Cloud cost optimization

Cloud cost optimization helps organizations avoid overspending on cloud services, and can involve everything from adjusting resource usage to tracking key cost metrics.

By IT Brew Staff

less than 3 min read

Back to Glossary

Definition:

Although the cloud is an efficient way for companies to quickly spin up and maintain the computing power and storage they need for their daily operations, cloud-related costs can quickly spin out of control. Cloud cost optimization is a basket of best practices for reducing those cloud costs.
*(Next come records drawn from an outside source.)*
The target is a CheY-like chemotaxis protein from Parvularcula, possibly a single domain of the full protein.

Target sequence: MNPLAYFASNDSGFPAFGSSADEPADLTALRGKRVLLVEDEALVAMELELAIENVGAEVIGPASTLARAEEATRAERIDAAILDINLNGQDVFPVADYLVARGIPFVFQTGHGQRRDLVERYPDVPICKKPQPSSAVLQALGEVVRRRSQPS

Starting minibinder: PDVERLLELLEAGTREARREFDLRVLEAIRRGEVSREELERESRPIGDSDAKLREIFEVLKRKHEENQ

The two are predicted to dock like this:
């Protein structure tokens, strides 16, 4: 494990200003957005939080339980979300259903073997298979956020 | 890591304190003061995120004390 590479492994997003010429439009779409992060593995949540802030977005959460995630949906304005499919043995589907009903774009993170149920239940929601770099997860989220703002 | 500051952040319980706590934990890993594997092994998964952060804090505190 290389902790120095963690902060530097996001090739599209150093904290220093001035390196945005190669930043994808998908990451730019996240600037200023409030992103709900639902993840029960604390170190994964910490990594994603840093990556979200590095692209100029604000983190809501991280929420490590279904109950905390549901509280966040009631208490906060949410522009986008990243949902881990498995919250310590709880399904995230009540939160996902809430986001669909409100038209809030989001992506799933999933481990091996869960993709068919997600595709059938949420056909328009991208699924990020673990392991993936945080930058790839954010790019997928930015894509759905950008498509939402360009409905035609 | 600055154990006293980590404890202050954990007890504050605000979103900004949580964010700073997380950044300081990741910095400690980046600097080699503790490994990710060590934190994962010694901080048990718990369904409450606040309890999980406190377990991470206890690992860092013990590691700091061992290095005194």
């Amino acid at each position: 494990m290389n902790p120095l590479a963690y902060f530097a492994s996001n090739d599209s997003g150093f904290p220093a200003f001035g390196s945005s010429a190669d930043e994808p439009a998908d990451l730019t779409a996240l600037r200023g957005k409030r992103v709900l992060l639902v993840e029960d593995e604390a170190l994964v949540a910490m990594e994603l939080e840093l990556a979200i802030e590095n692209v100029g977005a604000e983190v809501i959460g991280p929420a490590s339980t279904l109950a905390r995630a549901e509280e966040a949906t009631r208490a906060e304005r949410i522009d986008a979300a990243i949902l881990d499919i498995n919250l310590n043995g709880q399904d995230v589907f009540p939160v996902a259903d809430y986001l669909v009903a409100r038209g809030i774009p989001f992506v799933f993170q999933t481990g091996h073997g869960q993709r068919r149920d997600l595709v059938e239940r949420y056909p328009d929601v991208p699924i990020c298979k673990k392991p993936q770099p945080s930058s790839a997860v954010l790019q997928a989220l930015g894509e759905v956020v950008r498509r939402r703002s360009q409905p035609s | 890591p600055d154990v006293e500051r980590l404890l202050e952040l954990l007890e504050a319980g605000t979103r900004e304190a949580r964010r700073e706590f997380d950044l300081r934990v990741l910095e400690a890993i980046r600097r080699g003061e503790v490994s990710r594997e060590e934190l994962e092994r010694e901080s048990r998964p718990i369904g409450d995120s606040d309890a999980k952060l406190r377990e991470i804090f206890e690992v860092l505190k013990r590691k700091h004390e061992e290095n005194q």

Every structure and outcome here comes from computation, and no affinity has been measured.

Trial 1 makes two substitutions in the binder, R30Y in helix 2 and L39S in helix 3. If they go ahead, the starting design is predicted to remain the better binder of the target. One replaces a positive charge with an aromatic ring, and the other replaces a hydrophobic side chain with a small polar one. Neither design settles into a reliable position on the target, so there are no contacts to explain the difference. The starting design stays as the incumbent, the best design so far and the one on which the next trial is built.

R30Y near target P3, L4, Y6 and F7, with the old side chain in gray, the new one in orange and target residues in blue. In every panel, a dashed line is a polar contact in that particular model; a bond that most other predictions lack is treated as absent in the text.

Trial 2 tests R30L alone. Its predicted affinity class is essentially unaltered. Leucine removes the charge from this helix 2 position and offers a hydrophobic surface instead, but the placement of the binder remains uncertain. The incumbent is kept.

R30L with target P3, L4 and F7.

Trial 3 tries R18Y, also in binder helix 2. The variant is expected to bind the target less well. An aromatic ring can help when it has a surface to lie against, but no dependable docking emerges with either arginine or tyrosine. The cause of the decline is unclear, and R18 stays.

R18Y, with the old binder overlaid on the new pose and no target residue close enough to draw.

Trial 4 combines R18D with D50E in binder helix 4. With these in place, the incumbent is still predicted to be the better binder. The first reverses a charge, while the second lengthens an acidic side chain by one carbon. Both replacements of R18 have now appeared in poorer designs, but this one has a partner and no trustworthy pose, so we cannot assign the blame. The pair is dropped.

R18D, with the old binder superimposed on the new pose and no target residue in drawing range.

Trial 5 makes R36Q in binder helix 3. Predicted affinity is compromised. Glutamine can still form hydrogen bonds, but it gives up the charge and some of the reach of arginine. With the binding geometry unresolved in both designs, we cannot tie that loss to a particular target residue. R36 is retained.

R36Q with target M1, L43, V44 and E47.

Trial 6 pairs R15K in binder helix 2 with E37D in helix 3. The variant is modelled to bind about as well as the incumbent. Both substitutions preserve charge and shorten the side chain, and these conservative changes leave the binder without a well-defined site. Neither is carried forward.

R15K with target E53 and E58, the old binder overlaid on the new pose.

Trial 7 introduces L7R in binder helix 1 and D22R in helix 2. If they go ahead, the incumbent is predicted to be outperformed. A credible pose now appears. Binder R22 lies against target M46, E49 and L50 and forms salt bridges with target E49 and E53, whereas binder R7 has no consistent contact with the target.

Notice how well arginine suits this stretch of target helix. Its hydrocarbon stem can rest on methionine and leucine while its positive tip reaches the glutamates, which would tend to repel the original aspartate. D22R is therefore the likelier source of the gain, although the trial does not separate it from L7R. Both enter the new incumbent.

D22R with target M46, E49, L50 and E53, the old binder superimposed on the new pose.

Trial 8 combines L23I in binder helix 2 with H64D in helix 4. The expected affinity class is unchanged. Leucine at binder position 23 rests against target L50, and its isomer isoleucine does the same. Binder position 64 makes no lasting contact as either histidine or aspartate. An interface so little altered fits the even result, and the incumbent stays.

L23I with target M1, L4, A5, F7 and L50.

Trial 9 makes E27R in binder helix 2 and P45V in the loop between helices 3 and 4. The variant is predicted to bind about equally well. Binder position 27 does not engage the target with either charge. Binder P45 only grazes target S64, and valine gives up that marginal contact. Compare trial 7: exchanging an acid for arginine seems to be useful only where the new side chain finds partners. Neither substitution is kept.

Although the cloud allows IT professionals to quickly spin up the compute, storage, networking, and other IT services they need, that ease of use can also generate enormous amounts of waste if left unchecked. For example, a company may accidentally leave a cloud-based dataset analysis running for days or weeks, racking up thousands of dollars in unnecessary costs.

The first step in cloud cost optimization is gaining full visibility into cloud spending. This could mean consolidating all cloud spending into a single dashboard, analyzing every workload, and establishing metrics for tracking costs, including unit cost, idle resource cost, and so on. That data will give IT professionals an idea of how to “rightsize” their cloud spend, as well as introduce new policies to curb wasteful spending in the future.

Building a culture of cost awareness around the cloud is likewise critical. IT professionals can work with FinOps experts to ensure that everyone involved in engineering, finance, and the broader business are all accountable for cloud spending. Establishing channels for sharing best practices and cost-saving strategies can help.